▶ To do: Tell how many lines of the data include the word "residues". Nothing but the number belongs in the answer.

[Stored items]
= = = = = = =
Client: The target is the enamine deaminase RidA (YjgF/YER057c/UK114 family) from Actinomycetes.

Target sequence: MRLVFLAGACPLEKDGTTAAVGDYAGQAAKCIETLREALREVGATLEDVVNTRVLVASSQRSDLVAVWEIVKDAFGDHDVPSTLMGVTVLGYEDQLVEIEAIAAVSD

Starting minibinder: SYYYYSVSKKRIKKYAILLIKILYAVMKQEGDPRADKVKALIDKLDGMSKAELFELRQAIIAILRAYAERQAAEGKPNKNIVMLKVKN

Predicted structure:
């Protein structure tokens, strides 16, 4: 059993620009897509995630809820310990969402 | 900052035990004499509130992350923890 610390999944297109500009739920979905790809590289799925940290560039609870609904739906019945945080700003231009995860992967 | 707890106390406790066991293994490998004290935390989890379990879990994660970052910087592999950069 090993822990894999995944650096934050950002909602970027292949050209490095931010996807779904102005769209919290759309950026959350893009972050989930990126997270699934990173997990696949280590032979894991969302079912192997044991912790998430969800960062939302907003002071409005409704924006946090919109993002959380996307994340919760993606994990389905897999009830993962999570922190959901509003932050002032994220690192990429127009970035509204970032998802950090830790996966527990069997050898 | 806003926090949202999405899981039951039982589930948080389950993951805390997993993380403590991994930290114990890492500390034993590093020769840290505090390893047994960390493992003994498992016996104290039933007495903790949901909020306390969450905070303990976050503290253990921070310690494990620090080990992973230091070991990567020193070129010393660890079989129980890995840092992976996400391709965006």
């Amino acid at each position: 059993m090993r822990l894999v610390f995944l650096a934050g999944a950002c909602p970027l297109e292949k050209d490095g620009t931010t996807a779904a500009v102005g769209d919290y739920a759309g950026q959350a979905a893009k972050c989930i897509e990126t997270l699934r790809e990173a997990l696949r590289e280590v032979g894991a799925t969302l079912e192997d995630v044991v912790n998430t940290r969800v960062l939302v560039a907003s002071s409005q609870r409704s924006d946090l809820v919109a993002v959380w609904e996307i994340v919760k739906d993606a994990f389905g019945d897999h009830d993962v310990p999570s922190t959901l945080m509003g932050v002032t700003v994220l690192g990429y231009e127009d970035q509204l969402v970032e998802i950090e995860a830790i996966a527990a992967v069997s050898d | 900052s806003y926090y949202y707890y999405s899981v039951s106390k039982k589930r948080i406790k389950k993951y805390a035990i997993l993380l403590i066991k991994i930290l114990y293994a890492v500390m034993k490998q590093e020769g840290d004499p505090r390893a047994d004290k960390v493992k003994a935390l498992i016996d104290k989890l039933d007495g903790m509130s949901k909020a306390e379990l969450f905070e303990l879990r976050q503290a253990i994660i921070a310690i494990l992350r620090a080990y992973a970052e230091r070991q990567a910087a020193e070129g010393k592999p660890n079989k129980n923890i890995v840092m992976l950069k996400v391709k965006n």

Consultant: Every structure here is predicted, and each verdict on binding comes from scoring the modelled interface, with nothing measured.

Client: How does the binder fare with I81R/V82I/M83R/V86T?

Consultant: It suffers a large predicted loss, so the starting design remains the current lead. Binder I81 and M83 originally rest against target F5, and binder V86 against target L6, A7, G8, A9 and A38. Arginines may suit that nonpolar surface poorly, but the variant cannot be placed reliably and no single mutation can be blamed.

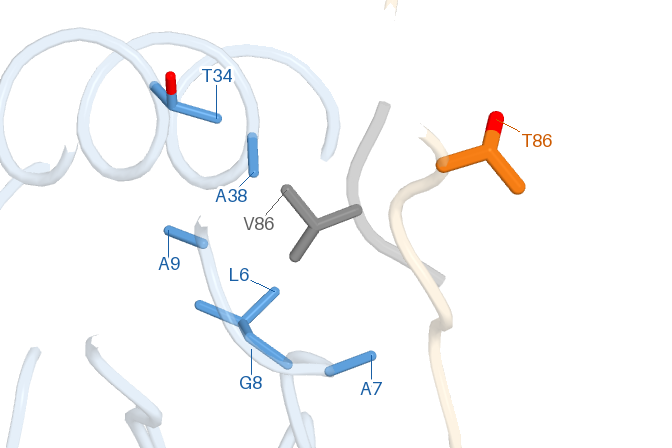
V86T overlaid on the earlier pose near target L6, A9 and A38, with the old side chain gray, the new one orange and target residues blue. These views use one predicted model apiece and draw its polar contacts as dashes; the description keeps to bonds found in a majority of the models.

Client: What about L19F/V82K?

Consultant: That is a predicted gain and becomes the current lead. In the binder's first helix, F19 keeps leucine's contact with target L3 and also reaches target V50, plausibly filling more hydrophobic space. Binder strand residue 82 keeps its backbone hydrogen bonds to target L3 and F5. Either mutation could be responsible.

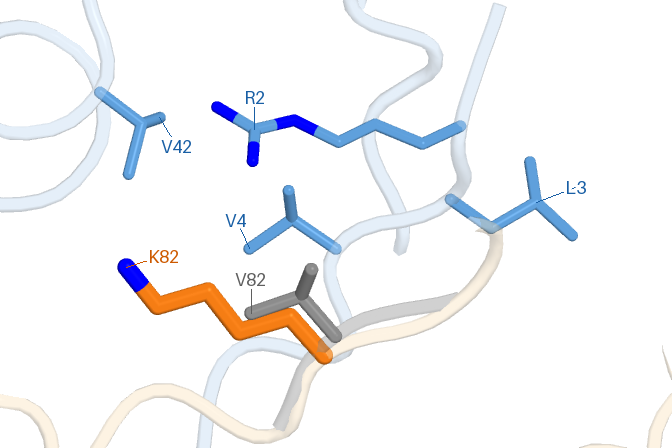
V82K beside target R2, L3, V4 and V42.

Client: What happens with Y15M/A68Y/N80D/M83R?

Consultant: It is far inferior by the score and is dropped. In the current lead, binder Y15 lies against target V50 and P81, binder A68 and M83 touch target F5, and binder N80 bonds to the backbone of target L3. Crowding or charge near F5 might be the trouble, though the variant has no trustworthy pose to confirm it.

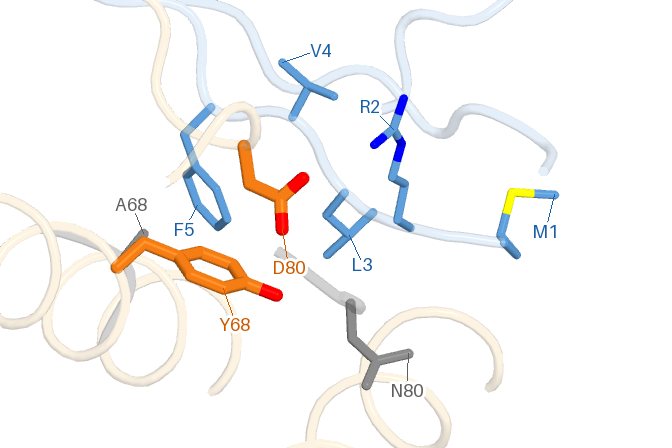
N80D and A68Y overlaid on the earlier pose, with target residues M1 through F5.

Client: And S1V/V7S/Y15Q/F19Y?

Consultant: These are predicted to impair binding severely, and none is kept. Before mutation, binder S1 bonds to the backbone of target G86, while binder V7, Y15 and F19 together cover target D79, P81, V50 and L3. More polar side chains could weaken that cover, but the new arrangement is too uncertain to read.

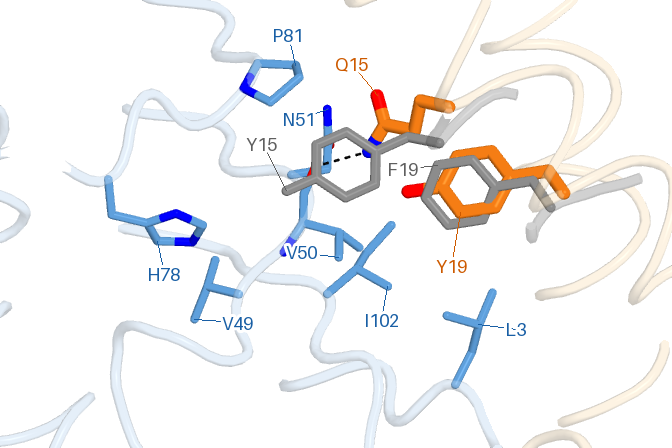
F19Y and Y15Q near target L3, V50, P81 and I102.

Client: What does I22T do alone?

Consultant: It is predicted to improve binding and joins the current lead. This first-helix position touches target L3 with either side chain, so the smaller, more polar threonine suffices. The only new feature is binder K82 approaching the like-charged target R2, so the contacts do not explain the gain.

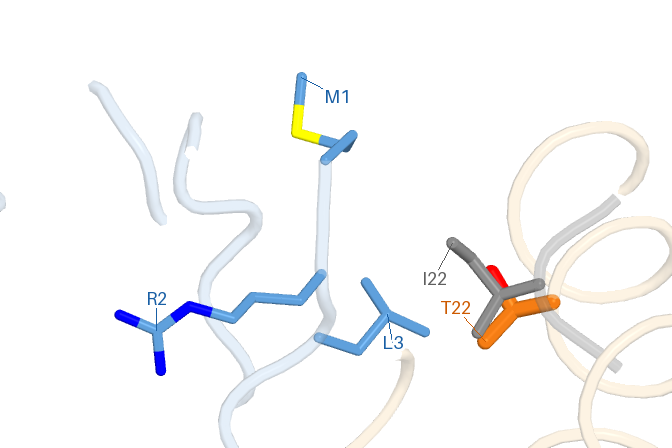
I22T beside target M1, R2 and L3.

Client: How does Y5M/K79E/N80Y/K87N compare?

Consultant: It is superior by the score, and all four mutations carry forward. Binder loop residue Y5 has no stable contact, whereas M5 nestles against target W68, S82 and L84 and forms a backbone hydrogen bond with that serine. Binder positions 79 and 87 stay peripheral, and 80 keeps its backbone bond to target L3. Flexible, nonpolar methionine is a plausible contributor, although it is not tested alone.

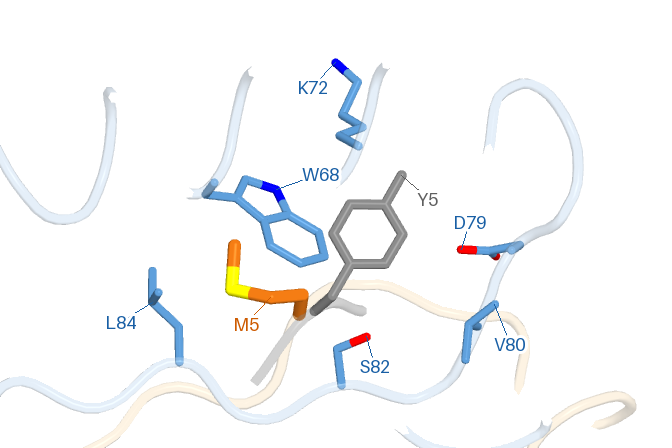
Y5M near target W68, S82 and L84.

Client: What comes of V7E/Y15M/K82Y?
= = = = = = =
▶ Task result: 2